Source information Block Start
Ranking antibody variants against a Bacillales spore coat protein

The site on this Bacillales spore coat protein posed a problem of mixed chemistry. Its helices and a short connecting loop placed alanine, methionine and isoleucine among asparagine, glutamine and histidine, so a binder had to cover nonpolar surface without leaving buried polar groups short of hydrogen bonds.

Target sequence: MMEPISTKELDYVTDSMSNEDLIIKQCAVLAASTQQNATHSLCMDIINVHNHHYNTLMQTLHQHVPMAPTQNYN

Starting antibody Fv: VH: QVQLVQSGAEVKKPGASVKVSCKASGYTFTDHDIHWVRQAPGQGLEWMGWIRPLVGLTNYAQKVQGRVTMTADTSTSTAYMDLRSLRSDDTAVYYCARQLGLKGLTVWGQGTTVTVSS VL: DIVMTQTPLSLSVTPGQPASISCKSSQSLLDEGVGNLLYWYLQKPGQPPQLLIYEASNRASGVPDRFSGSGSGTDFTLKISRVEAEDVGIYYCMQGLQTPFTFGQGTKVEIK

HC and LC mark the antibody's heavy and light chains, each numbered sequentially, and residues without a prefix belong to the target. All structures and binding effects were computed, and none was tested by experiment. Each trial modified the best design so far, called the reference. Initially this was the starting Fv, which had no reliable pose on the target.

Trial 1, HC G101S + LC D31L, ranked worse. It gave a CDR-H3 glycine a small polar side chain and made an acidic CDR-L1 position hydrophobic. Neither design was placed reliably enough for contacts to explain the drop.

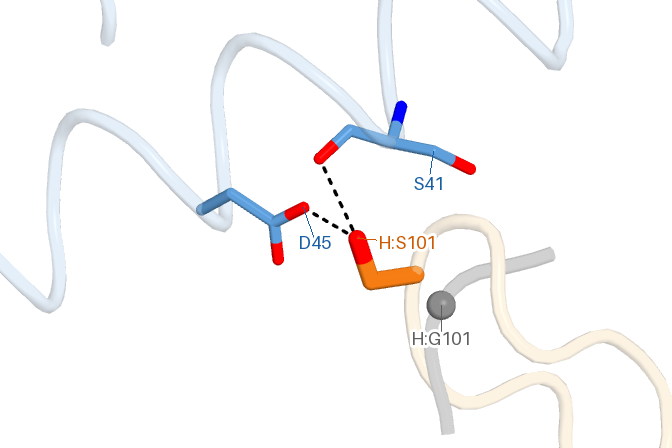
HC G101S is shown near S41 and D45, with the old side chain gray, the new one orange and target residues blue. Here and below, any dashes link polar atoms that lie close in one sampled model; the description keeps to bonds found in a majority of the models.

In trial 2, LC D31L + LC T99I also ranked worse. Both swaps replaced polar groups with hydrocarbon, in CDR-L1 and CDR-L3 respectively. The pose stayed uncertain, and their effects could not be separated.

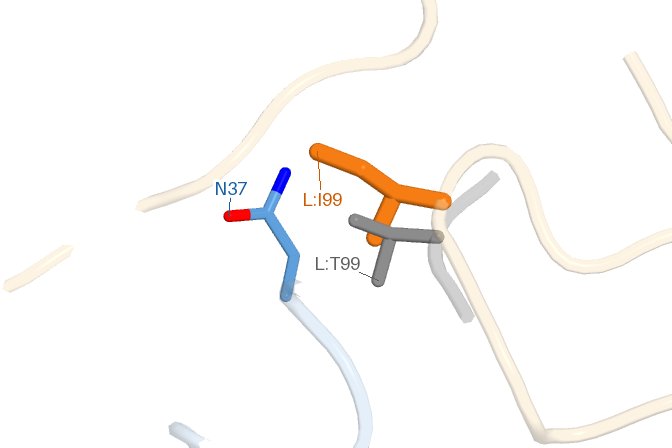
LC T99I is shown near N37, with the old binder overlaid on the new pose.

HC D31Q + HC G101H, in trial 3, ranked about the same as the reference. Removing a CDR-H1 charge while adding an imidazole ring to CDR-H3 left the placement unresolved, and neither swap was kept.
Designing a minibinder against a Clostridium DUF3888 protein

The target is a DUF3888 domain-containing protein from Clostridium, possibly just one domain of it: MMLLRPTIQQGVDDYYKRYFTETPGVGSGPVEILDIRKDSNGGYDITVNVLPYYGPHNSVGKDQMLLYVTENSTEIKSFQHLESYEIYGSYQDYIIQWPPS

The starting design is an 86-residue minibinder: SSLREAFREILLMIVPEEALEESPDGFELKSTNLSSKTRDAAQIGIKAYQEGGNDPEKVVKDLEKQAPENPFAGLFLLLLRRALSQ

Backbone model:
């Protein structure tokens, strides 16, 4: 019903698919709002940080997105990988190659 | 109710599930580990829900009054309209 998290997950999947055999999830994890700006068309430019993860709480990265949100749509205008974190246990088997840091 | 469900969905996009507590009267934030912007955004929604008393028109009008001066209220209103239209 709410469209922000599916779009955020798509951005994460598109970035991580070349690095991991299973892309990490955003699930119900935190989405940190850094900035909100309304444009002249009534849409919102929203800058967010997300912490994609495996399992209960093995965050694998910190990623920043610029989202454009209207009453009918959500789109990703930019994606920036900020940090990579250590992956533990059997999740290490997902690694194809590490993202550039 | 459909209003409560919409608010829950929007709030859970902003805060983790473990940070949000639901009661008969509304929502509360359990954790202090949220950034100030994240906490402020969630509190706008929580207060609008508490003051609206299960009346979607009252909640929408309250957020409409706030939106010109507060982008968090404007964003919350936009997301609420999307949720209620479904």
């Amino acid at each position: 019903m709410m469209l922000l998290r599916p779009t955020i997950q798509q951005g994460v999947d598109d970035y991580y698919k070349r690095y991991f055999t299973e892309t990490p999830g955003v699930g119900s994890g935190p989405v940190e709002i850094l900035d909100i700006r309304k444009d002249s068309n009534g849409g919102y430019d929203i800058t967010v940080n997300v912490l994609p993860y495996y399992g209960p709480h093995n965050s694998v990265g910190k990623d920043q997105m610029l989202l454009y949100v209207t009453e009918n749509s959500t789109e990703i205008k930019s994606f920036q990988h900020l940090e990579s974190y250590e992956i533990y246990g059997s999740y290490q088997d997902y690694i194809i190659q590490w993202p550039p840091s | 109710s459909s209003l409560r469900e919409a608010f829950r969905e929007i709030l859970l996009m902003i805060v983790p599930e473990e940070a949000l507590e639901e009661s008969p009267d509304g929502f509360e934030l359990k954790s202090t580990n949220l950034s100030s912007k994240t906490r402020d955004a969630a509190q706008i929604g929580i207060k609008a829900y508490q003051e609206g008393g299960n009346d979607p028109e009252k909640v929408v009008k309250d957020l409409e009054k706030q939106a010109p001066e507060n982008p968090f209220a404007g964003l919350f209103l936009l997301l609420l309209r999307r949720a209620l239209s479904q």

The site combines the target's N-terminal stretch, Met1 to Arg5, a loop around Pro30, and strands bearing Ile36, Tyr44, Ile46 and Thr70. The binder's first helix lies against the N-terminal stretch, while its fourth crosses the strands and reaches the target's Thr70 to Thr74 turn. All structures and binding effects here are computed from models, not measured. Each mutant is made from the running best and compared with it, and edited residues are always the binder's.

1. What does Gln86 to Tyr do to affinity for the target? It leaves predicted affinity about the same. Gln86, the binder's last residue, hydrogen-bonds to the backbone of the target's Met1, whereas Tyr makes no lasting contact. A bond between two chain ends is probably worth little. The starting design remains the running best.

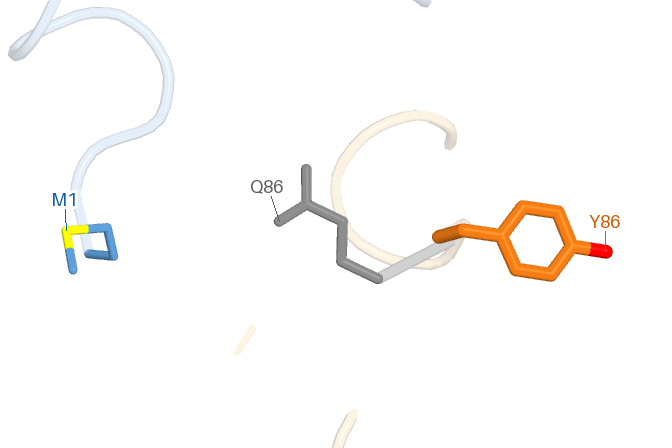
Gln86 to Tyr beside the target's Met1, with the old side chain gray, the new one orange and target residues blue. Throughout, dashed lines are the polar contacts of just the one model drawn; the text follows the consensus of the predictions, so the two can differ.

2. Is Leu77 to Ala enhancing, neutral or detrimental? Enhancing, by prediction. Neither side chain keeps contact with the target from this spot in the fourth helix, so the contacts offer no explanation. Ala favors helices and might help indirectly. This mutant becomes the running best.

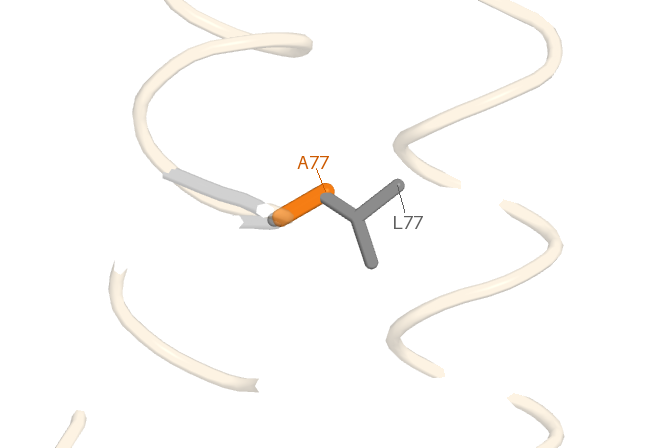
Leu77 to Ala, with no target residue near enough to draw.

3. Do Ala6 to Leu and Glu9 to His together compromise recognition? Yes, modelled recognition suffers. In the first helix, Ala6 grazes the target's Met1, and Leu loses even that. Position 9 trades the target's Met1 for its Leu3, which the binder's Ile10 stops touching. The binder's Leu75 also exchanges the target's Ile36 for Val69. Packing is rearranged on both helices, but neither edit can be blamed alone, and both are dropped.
Source information Block End
▶ **Task requirements**: What lines in the entries above include the string "polar"? Return each one.

▶ **Exercise output**:
The site on this Bacillales spore coat protein posed a problem of mixed chemistry. Its helices and a short connecting loop placed alanine, methionine and isoleucine among asparagine, glutamine and histidine, so a binder had to cover nonpolar surface without leaving buried polar groups short of hydrogen bonds.
Trial 1, HC G101S + LC D31L, ranked worse. It gave a CDR-H3 glycine a small polar side chain and made an acidic CDR-L1 position hydrophobic. Neither design was placed reliably enough for contacts to explain the drop.
HC G101S is shown near S41 and D45, with the old side chain gray, the new one orange and target residues blue. Here and below, any dashes link polar atoms that lie close in one sampled model; the description keeps to bonds found in a majority of the models.
In trial 2, LC D31L + LC T99I also ranked worse. Both swaps replaced polar groups with hydrocarbon, in CDR-L1 and CDR-L3 respectively. The pose stayed uncertain, and their effects could not be separated.
Gln86 to Tyr beside the target's Met1, with the old side chain gray, the new one orange and target residues blue. Throughout, dashed lines are the polar contacts of just the one model drawn; the text follows the consensus of the predictions, so the two can differ.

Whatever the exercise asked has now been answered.